Professor Sims said: "ExoMars is a key mission in exploration of the planet Mars. It will attempt to gather samples from a depth 1-2m below the surface where they are protected from radiation and oxidants thought to exist on the surface – both of which would destroy/heavily degrade complex organic compounds.

"The mission gives the University, and the Space Research Centre(SRC) team in particular, the opportunity to explore the chemistry and mineralogy of Mars as well as look at the possibility of life on Mars in the distant past, or even today, and at the same time create world-class science. Because of its innovative work in space instrumentation, which builds upon the SRC expertise in imaging detectors and its interdisciplinary work on sensor systems, the University is providing several instruments.

"This is a truly exciting opportunity to explore Mars and look for extra-terrestrial life and on Friday 4 June, we are announcing the University of Leicester teams preparing for the ExoMars Flight Model Build programme."

Following construction of prototypes and confirmation of the mission by ESA, University of Leicester teams will start to gear up for the design and build of the various test models of the instruments and the build of the flight instruments due to be delivered in 2014.Both local industry in the East Midlands and key UK companies will be involved in the build of these instruments.

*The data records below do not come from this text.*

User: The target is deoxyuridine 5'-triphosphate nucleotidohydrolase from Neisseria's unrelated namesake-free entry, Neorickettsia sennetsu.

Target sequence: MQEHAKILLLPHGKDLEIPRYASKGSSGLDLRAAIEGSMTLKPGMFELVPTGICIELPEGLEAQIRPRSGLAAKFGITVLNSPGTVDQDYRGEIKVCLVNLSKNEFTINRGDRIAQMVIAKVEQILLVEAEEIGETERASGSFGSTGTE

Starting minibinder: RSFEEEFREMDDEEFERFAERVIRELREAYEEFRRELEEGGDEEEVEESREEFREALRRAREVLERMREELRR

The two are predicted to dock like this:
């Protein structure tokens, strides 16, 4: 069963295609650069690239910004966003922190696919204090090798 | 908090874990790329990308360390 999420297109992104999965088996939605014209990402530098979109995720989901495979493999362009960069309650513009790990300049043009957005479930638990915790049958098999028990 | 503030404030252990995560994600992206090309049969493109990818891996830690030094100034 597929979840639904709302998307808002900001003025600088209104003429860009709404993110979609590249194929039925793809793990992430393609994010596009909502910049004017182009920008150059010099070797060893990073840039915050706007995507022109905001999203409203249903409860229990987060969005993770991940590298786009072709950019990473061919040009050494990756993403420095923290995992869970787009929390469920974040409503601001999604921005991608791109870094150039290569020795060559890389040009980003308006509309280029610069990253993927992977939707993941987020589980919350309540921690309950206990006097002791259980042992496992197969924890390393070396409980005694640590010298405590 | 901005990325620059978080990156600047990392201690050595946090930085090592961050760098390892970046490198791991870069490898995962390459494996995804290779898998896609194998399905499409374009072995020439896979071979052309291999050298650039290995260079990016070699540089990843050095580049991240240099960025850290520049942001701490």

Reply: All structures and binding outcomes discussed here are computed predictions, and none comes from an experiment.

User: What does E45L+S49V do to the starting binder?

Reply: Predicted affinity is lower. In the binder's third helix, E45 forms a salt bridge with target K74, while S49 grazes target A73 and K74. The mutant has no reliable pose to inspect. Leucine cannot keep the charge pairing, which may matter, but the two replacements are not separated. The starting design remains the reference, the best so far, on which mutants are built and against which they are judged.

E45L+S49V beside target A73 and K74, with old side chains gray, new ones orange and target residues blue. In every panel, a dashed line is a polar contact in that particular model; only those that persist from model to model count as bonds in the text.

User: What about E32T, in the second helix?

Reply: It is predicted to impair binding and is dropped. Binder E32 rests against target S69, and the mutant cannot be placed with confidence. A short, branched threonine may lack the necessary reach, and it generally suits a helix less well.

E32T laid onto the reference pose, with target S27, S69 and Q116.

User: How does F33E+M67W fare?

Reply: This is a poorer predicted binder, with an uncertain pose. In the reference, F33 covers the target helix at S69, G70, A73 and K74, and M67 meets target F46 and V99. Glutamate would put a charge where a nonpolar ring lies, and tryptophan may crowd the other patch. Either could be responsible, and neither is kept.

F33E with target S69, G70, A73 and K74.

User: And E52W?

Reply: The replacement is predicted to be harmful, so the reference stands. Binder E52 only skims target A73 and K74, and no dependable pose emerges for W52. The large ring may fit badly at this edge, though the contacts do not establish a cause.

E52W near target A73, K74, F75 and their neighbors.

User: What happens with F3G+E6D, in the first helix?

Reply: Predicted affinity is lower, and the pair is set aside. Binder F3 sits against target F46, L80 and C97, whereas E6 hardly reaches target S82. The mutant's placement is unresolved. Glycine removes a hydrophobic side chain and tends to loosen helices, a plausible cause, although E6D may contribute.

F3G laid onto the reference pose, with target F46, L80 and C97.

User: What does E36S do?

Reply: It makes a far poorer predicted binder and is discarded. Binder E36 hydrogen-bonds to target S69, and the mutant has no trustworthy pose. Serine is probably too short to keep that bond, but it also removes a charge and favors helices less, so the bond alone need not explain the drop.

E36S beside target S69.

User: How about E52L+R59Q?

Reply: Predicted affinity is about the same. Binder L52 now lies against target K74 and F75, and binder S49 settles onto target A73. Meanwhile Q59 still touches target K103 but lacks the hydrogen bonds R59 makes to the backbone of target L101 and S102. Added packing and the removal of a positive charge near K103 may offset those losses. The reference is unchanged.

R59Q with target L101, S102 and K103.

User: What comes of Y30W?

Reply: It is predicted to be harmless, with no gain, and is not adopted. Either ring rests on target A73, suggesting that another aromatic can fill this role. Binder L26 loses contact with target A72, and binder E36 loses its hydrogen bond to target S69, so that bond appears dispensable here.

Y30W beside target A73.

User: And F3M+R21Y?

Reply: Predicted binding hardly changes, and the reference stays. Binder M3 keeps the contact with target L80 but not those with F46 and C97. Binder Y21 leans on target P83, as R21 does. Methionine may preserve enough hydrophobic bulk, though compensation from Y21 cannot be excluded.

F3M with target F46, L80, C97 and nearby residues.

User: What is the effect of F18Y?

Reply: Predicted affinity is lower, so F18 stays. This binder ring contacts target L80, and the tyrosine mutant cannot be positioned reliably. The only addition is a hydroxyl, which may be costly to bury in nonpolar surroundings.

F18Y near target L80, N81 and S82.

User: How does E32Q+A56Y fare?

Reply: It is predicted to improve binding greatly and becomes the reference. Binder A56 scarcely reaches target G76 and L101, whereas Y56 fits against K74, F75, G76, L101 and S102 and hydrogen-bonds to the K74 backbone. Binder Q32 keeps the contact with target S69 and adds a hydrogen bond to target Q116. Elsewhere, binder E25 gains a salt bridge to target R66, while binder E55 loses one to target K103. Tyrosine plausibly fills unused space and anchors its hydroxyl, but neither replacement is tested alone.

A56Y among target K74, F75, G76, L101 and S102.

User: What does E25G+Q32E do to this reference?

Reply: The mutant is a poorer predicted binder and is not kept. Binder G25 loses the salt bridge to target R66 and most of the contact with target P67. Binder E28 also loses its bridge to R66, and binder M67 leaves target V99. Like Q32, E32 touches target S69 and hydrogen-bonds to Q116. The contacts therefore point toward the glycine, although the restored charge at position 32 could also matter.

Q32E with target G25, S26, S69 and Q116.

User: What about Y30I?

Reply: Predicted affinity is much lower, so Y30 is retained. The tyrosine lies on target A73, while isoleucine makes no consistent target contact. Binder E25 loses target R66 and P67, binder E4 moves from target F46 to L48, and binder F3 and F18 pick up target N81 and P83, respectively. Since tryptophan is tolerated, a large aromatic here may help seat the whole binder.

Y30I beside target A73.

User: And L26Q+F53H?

Professor Sims added: "The University of Leicester and the UK has a major international role in this key mission. The work associated with the ExoMars mission will be a major part of the University's Space Research Centre programme until launch of the mission in 2018 and after that, with operations and 'new science' on the surface of Mars from 2019.

"For the last 50 years at the University of Leicester, we have been exploring the Universe via astronomy; since 1993 the Earth and since 1995 the planets and Mars in particular. In 2018 the University will contribute instruments to the ExoMars mission that will attempt to answer the question of past or present life on Mars."

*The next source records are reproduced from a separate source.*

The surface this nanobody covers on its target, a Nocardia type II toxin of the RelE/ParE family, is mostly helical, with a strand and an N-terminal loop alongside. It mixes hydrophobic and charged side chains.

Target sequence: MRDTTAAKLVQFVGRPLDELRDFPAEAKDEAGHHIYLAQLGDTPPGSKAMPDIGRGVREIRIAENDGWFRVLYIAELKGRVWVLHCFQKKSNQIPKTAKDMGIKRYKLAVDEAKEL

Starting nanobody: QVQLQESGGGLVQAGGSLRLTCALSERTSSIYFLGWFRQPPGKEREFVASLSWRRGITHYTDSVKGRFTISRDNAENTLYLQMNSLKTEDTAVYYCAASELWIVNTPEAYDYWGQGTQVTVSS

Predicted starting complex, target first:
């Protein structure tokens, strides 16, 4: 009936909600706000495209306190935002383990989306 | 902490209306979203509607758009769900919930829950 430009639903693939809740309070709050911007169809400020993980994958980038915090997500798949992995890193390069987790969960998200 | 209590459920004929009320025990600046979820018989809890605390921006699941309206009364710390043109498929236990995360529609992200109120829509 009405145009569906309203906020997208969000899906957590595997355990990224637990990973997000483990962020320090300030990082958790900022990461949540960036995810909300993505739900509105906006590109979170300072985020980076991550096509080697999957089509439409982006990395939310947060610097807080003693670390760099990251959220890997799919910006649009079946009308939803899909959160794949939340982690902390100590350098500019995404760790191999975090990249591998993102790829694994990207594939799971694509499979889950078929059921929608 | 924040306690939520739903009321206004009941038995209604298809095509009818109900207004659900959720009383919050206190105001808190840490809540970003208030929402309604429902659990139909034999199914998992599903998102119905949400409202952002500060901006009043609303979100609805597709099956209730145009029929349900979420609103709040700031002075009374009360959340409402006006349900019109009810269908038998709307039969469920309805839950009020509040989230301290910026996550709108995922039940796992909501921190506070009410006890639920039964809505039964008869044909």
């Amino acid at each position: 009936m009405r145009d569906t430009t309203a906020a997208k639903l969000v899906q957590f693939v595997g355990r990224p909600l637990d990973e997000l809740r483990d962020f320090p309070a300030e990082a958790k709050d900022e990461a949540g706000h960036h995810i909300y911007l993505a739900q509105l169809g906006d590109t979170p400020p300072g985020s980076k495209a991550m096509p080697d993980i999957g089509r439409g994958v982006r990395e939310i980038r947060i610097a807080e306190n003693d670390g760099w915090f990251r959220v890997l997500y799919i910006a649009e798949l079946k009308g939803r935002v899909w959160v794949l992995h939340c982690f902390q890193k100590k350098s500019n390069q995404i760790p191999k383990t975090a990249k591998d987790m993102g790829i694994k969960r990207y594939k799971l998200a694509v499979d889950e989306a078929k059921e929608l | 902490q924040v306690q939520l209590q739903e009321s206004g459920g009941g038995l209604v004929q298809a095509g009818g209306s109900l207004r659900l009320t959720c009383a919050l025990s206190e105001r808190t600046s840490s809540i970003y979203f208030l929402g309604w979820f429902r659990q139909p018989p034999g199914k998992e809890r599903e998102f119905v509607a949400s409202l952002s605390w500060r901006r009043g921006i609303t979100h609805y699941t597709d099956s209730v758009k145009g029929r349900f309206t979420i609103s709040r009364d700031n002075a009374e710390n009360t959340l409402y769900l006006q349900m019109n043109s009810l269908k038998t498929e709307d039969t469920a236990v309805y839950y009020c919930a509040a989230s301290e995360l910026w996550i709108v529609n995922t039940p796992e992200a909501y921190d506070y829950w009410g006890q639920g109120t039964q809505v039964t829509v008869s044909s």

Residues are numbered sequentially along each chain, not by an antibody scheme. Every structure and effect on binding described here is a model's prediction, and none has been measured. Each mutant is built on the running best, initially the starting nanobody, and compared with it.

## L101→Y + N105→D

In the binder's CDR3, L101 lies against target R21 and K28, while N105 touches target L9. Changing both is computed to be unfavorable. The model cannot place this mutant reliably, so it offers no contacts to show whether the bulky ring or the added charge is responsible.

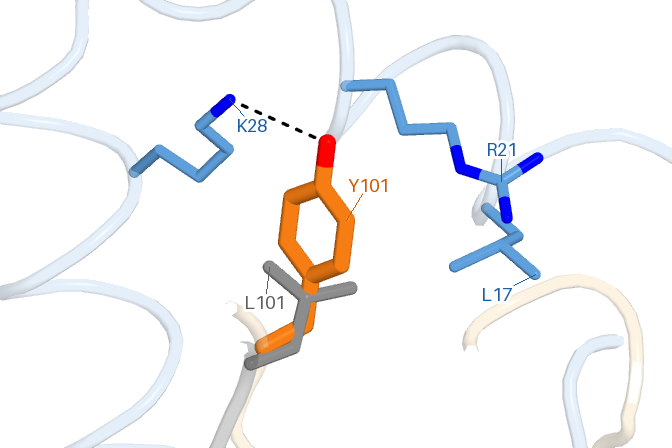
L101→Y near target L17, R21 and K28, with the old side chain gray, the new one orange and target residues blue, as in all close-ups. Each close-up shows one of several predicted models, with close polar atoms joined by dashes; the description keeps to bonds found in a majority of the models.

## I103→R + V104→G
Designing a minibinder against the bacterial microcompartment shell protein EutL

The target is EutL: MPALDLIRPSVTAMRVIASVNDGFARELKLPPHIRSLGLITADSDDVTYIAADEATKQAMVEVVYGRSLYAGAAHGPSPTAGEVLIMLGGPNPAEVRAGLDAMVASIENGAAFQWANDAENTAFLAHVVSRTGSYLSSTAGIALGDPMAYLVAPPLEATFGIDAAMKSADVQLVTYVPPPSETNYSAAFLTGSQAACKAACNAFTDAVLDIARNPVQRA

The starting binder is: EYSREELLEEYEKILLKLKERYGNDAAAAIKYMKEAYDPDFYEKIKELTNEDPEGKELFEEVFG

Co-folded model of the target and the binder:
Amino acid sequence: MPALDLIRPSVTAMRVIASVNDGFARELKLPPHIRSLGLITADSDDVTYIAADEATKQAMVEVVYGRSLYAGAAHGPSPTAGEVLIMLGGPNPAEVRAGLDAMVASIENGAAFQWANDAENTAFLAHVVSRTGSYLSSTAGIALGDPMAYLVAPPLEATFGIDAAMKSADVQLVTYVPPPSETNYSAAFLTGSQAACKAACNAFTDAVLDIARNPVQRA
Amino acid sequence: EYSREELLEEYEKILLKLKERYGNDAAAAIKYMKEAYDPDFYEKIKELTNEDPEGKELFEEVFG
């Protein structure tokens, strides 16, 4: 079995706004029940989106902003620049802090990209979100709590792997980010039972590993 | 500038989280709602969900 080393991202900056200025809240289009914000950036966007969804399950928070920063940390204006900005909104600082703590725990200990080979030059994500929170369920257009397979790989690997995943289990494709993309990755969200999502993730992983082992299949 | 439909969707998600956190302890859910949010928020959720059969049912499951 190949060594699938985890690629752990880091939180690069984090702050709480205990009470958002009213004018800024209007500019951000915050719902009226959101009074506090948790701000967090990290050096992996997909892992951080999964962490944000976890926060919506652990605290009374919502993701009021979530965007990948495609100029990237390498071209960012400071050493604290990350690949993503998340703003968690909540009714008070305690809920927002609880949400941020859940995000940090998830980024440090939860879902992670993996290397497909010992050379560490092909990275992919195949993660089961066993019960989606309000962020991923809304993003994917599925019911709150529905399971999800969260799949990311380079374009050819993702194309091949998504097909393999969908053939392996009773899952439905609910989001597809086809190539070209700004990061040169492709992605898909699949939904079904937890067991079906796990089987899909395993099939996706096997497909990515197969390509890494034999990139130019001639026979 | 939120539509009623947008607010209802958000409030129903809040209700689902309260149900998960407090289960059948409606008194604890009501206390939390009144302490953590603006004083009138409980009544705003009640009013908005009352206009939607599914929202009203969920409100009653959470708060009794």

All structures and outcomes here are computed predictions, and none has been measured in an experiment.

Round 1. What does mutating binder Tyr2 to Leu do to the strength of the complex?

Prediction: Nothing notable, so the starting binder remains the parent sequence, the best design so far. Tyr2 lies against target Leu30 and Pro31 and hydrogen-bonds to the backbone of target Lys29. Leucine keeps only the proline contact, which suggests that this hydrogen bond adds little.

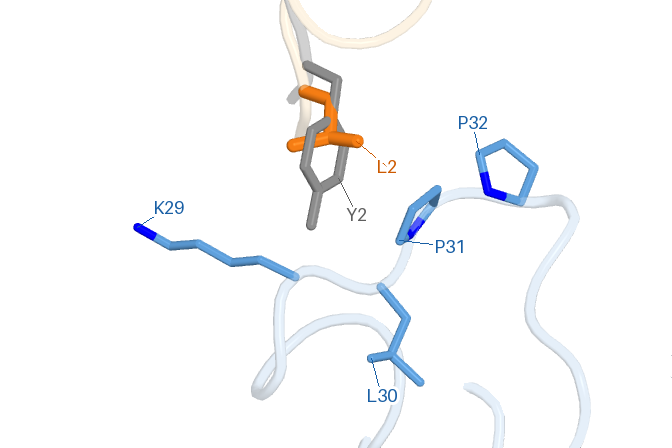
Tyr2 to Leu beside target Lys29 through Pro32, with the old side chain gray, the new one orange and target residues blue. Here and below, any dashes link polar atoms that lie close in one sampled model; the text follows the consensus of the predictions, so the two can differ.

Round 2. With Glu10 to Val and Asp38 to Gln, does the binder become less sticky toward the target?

Professor Sims added that the University of Leicester's space research fed directly into postgraduate research as well as impacting on undergraduate education and on outreach programmes in schools, colleges and the wider community. The pioneering work of the University in Physics and Astronomy also led to the creation of the National Space Centre in Leicester.

Professor Sims said: "Given its major roles in the Mercury Bepi-Colombo mission and ExoMars Leicester is becoming known as one of the European leaders in planetary instrumentation. We now have thriving postgraduate research in planetary science and particularly Mars. There is an indirect link to undergraduate courses e.g. Space and Planetary Instrumentation, Life in the Universe."